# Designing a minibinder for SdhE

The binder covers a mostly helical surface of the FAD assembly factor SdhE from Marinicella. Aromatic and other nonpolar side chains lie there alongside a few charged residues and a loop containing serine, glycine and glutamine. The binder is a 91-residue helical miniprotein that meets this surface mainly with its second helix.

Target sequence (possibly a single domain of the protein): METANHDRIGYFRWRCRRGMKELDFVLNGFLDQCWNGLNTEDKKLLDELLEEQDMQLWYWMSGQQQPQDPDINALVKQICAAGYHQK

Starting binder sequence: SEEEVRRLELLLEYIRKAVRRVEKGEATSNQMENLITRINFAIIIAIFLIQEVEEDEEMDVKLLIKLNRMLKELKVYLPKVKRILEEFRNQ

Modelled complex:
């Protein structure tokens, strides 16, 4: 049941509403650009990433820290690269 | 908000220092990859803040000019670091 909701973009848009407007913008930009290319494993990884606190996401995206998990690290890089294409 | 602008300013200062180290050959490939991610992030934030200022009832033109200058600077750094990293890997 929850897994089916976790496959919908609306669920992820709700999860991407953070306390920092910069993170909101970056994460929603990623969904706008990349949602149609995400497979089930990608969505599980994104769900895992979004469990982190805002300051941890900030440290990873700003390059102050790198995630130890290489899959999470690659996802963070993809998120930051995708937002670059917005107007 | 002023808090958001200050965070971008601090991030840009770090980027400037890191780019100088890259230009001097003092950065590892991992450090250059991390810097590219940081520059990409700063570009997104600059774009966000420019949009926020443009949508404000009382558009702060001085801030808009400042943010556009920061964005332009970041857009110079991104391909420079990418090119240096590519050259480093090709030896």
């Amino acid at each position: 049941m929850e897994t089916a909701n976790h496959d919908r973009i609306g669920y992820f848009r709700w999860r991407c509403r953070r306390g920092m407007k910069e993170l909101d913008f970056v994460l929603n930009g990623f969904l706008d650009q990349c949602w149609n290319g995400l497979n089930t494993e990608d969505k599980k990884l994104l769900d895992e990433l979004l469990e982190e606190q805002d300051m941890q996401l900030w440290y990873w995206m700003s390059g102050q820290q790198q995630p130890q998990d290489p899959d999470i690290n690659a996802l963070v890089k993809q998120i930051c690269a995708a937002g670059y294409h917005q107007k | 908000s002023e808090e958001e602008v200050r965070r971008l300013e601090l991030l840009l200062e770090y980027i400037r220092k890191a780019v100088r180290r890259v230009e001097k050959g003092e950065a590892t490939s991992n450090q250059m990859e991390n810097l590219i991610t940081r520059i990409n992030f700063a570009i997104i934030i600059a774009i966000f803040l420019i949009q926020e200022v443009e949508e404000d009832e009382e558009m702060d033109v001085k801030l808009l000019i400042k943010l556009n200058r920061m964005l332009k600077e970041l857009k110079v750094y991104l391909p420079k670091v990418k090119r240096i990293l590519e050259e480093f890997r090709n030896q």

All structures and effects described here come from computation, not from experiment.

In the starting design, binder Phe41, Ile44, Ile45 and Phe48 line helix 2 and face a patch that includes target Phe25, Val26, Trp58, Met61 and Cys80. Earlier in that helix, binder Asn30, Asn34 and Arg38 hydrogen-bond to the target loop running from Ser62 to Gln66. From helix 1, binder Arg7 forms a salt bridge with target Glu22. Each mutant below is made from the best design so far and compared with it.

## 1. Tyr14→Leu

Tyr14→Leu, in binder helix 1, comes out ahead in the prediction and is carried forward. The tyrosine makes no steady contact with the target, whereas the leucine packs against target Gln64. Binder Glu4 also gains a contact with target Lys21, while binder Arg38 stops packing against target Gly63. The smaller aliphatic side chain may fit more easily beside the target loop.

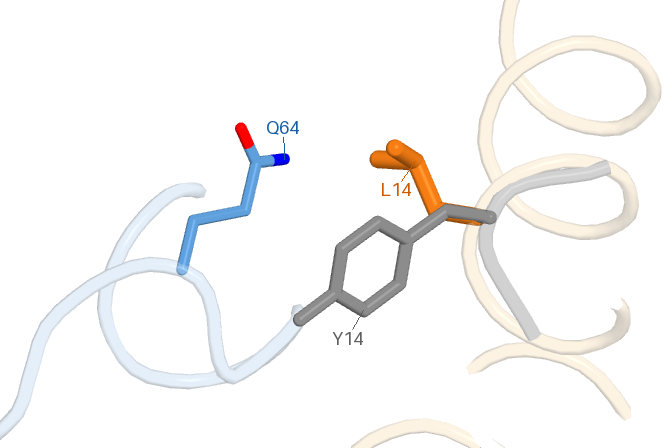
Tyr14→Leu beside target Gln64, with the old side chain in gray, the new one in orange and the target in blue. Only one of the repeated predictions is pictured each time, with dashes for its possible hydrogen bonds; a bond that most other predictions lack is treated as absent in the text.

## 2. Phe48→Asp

- **Task to complete**
The expected answer is a copy of each line in the listing above that contains "sequence".

- **Finished exercise**
Target sequence (possibly a single domain of the protein): METANHDRIGYFRWRCRRGMKELDFVLNGFLDQCWNGLNTEDKKLLDELLEEQDMQLWYWMSGQQQPQDPDINALVKQICAAGYHQK
Starting binder sequence: SEEEVRRLELLLEYIRKAVRRVEKGEATSNQMENLITRINFAIIIAIFLIQEVEEDEEMDVKLLIKLNRMLKELKVYLPKVKRILEEFRNQ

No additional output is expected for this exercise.